Unconventional superconductivity in a strongly correlated band-insulator without doping

TL;DR

This paper proposes a new method to achieve unconventional superconductivity in a strongly correlated band insulator without doping, by tuning interactions and frustration in the system.

Contribution

It introduces a theoretical model showing superconductivity arising in a correlated band insulator without doping, expanding understanding of unconventional SC mechanisms.

Findings

Superconductivity appears when interactions and band-gap are large and frustration suppresses magnetic order.

SC phase is sandwiched between a correlated band insulator and various magnetic metallic phases.

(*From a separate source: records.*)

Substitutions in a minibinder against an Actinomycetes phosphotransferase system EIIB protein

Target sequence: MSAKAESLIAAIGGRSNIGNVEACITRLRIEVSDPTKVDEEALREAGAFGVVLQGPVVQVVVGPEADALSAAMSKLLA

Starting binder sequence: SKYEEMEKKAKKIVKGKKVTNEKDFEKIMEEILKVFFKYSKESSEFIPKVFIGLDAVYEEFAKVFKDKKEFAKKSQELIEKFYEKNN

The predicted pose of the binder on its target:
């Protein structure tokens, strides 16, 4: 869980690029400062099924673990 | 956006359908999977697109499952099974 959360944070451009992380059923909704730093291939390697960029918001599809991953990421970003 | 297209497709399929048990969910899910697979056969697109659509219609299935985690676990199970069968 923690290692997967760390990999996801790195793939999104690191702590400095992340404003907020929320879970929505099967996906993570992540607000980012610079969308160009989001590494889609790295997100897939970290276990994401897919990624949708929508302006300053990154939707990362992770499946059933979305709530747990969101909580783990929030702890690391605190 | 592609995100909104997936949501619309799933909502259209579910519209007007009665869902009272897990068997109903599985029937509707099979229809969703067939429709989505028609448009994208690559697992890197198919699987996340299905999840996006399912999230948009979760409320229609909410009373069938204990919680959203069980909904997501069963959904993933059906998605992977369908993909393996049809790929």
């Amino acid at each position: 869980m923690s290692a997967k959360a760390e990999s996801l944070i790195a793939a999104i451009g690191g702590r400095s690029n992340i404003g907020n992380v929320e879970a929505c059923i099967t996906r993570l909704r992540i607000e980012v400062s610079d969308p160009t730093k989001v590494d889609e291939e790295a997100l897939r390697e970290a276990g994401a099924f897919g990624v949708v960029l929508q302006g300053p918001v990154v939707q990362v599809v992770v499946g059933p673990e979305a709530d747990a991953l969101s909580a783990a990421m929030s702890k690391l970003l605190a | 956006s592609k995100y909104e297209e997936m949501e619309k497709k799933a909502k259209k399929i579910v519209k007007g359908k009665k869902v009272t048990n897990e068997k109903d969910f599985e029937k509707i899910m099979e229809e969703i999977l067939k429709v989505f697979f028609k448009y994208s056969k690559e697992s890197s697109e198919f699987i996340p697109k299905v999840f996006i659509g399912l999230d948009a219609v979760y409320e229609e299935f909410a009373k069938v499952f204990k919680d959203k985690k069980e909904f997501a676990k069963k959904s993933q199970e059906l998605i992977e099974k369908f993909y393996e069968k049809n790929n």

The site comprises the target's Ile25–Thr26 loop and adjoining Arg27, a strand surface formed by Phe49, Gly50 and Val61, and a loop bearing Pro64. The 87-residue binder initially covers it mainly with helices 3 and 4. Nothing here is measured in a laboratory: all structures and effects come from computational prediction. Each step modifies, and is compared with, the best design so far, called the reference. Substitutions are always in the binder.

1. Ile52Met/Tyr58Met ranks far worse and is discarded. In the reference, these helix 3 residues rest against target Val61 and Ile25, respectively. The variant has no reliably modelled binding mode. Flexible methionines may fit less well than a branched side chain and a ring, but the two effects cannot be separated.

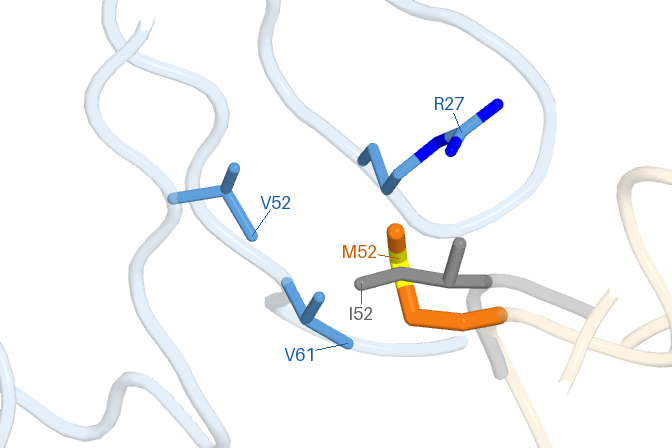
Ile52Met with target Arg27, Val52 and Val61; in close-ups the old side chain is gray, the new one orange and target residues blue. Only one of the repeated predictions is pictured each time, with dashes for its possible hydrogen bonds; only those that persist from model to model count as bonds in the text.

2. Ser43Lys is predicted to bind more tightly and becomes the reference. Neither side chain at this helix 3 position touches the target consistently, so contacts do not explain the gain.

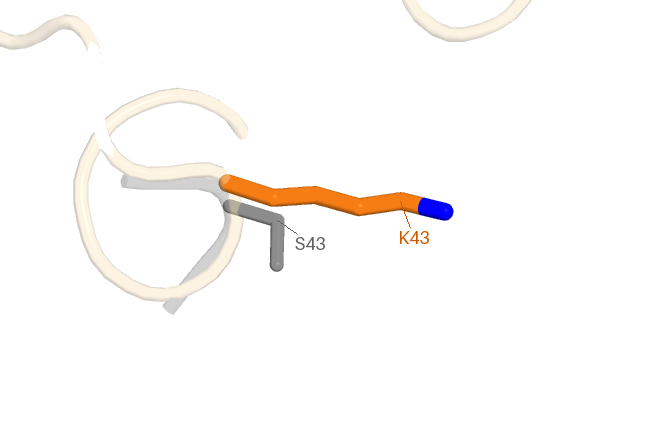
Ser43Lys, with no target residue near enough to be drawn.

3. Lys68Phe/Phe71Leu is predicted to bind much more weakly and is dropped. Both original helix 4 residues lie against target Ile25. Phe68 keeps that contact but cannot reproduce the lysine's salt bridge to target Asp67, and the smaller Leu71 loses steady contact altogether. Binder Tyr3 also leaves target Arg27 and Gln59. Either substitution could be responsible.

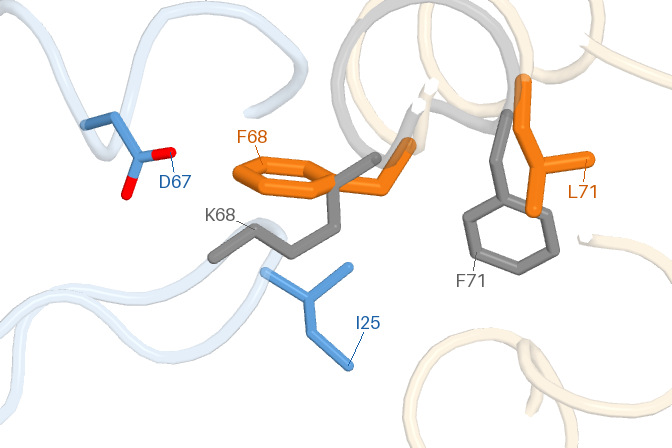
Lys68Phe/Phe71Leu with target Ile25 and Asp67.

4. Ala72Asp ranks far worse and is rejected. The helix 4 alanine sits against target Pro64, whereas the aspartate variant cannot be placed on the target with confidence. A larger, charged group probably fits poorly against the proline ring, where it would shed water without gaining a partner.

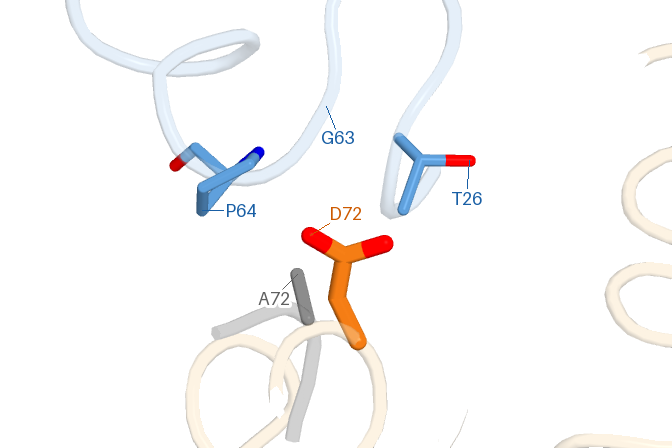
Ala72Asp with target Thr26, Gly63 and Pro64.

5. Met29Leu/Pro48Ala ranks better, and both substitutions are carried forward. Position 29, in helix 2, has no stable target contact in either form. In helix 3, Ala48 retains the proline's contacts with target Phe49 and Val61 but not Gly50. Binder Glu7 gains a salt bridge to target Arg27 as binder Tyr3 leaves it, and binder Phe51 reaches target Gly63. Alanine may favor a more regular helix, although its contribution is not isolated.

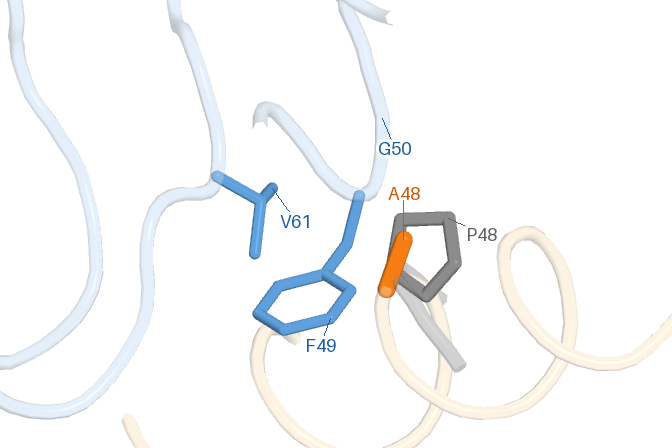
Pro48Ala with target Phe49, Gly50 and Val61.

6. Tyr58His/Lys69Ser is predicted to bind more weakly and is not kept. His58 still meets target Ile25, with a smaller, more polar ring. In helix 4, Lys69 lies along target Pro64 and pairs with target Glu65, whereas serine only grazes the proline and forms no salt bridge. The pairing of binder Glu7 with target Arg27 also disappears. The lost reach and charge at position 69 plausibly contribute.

The model predicts multiple magnetic and metallic phases depending on interaction tuning.

Abstract

We present a novel route for attaining unconventional superconductivity (SC) in a strongly correlated system without doping. In a simple model of a correlated band insulator (BI) at half-filling we demonstrate, based on a generalization of the projected wavefunctions method, that SC emerges when e-e interactions and the bare band-gap are both much larger than the kinetic energy, provided the system has sufficient frustration against the magnetic order. As the interactions are tuned, SC appears sandwiched between the correlated BI followed by a paramagnetic metal on one side, and a ferrimagnetic metal, antiferromagnetic (AF) half-metal, and AF Mott insulator phases on the other side.